Data excerpts
# # # #

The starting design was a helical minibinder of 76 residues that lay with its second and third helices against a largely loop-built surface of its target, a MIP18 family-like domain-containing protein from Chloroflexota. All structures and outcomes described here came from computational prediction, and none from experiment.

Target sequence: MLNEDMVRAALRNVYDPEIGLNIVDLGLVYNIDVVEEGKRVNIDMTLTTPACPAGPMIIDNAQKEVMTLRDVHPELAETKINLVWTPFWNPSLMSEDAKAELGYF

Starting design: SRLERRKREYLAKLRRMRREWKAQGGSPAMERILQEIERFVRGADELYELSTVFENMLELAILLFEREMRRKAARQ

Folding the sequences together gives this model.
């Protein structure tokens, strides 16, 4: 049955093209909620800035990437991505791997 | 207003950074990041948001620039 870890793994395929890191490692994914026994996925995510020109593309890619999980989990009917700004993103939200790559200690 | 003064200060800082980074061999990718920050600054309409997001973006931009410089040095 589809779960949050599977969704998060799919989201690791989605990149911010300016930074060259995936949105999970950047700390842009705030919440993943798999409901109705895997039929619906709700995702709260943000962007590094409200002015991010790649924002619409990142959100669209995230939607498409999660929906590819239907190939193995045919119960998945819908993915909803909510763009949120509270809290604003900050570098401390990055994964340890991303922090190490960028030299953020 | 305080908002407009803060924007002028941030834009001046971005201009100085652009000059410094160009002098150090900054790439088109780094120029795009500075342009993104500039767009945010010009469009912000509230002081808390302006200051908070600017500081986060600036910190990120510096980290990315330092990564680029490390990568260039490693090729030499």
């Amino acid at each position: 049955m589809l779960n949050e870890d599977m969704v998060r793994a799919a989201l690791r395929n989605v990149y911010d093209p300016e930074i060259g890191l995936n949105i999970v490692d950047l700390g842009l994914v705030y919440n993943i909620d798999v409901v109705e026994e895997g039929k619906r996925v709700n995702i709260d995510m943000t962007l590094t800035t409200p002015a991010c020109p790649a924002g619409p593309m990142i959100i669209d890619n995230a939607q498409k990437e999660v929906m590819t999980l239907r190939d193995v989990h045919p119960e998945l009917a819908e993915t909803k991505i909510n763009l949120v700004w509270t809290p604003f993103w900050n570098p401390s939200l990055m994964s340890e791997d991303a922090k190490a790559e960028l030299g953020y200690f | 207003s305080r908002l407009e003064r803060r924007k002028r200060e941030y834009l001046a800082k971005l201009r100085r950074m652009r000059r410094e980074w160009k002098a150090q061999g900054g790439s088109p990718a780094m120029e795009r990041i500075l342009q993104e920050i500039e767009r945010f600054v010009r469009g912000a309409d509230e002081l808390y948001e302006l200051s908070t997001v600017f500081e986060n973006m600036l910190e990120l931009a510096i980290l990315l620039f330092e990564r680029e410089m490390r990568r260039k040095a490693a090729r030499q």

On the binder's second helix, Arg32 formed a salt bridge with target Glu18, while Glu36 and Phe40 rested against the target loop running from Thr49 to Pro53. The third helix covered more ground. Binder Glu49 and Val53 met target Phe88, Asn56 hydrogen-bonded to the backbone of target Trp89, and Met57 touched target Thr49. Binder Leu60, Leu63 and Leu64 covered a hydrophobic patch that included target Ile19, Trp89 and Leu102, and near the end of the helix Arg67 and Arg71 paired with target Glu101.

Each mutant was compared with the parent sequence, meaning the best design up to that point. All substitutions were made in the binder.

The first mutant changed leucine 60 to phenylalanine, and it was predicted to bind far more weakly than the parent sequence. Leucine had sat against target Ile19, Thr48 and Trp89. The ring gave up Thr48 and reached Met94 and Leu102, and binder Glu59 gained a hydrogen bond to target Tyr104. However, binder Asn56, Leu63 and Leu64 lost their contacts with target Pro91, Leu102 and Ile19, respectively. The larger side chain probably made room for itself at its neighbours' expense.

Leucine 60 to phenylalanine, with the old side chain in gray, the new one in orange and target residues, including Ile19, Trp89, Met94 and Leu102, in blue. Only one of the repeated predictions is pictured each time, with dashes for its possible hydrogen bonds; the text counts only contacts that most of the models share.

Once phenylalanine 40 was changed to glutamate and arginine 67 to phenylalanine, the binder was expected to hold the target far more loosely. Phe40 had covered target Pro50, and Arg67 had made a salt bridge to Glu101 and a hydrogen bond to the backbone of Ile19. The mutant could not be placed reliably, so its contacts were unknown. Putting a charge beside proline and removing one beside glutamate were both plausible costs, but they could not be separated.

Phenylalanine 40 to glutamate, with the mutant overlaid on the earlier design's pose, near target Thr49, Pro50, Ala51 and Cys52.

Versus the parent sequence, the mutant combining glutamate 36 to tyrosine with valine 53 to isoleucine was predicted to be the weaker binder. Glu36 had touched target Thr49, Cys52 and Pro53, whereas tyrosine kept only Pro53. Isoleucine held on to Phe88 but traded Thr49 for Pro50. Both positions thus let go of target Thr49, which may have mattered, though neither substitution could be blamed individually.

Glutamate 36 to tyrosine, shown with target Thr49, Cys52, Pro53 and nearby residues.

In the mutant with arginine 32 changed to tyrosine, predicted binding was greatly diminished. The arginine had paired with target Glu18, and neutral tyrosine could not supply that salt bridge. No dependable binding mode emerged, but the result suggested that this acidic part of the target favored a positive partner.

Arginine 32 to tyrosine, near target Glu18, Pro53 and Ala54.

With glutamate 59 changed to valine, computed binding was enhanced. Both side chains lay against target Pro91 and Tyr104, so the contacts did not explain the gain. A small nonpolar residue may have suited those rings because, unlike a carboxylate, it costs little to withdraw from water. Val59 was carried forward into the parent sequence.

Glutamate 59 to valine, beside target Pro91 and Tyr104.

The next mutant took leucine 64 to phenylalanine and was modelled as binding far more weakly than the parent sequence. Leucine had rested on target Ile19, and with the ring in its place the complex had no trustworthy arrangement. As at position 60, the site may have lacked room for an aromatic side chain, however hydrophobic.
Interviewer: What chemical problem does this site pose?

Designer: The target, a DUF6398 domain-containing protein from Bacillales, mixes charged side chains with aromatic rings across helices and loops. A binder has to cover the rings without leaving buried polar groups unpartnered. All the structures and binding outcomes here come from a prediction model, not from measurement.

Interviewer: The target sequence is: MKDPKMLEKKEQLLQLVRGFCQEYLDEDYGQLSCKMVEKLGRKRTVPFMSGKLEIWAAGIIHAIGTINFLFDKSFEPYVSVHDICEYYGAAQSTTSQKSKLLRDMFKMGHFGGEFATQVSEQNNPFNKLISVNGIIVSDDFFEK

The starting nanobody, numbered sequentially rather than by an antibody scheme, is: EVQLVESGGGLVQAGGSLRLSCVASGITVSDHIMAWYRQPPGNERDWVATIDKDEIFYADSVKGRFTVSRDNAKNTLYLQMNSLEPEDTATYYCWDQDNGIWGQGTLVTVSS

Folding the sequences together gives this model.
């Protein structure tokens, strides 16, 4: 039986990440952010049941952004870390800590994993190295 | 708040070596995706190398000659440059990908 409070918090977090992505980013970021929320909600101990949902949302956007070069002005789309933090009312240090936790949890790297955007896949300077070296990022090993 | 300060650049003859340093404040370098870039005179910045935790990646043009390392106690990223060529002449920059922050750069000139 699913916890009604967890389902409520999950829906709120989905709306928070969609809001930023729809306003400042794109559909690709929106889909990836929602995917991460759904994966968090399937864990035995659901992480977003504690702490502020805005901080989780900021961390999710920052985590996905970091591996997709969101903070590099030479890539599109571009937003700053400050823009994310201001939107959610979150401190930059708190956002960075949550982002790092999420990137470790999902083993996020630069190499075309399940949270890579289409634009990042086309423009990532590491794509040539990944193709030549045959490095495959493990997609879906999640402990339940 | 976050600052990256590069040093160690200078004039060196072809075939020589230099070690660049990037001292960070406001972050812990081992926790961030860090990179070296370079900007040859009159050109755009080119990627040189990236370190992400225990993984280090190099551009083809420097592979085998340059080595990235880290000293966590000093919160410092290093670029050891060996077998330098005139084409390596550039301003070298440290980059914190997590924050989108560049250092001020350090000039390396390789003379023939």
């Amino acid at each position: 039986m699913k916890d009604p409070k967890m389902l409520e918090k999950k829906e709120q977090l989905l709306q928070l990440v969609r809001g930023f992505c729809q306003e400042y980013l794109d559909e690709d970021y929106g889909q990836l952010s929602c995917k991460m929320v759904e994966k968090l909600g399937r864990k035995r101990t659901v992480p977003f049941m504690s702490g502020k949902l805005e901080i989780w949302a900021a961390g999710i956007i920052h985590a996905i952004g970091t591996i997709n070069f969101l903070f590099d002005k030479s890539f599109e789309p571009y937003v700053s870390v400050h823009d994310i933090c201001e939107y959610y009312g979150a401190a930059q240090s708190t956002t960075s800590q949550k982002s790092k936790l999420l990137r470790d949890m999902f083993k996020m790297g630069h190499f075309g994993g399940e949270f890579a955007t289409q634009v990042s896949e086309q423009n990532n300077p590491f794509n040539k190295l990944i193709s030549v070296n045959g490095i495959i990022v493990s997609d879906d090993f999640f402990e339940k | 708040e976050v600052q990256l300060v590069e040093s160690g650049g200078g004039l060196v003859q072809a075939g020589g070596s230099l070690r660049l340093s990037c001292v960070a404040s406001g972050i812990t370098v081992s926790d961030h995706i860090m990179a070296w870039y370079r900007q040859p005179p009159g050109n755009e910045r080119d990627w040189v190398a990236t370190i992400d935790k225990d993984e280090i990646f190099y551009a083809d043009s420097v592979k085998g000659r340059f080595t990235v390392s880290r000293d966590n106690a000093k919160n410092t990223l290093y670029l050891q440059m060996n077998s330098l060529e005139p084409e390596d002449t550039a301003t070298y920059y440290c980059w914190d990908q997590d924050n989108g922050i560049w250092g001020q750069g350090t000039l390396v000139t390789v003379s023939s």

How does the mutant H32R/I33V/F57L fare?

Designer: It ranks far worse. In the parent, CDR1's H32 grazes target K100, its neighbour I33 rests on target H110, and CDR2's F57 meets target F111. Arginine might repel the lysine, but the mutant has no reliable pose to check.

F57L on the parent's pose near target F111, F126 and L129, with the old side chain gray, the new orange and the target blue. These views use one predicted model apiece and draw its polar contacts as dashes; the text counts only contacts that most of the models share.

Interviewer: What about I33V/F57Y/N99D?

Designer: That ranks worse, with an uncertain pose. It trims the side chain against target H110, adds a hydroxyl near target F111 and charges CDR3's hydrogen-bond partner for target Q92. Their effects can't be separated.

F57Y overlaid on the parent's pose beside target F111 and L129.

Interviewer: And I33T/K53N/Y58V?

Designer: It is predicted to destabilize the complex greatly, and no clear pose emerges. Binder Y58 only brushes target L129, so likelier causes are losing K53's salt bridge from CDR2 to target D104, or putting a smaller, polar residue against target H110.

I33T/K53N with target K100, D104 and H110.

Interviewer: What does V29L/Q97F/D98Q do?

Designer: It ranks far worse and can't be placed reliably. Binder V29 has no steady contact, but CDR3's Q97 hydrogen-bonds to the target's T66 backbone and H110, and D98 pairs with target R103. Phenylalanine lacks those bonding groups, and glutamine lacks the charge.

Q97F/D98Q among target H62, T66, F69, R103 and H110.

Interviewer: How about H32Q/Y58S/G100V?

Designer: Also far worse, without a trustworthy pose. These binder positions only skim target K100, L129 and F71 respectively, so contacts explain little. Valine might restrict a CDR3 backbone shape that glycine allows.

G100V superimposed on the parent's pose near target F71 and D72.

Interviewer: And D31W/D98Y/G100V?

# # # #

### What is required
Above are the records. Print exactly, and only, the lines from the line with "Leucine 60 to phenylalanine, with" to the line with "Arginine 32 to", both inclusive.

### Solution
Leucine 60 to phenylalanine, with the old side chain in gray, the new one in orange and target residues, including Ile19, Trp89, Met94 and Leu102, in blue. Only one of the repeated predictions is pictured each time, with dashes for its possible hydrogen bonds; the text counts only contacts that most of the models share.

Once phenylalanine 40 was changed to glutamate and arginine 67 to phenylalanine, the binder was expected to hold the target far more loosely. Phe40 had covered target Pro50, and Arg67 had made a salt bridge to Glu101 and a hydrogen bond to the backbone of Ile19. The mutant could not be placed reliably, so its contacts were unknown. Putting a charge beside proline and removing one beside glutamate were both plausible costs, but they could not be separated.

Phenylalanine 40 to glutamate, with the mutant overlaid on the earlier design's pose, near target Thr49, Pro50, Ala51 and Cys52.

Versus the parent sequence, the mutant combining glutamate 36 to tyrosine with valine 53 to isoleucine was predicted to be the weaker binder. Glu36 had touched target Thr49, Cys52 and Pro53, whereas tyrosine kept only Pro53. Isoleucine held on to Phe88 but traded Thr49 for Pro50. Both positions thus let go of target Thr49, which may have mattered, though neither substitution could be blamed individually.

Glutamate 36 to tyrosine, shown with target Thr49, Cys52, Pro53 and nearby residues.

In the mutant with arginine 32 changed to tyrosine, predicted binding was greatly diminished. The arginine had paired with target Glu18, and neutral tyrosine could not supply that salt bridge. No dependable binding mode emerged, but the result suggested that this acidic part of the target favored a positive partner.

Arginine 32 to tyrosine, near target Glu18, Pro53 and Ala54.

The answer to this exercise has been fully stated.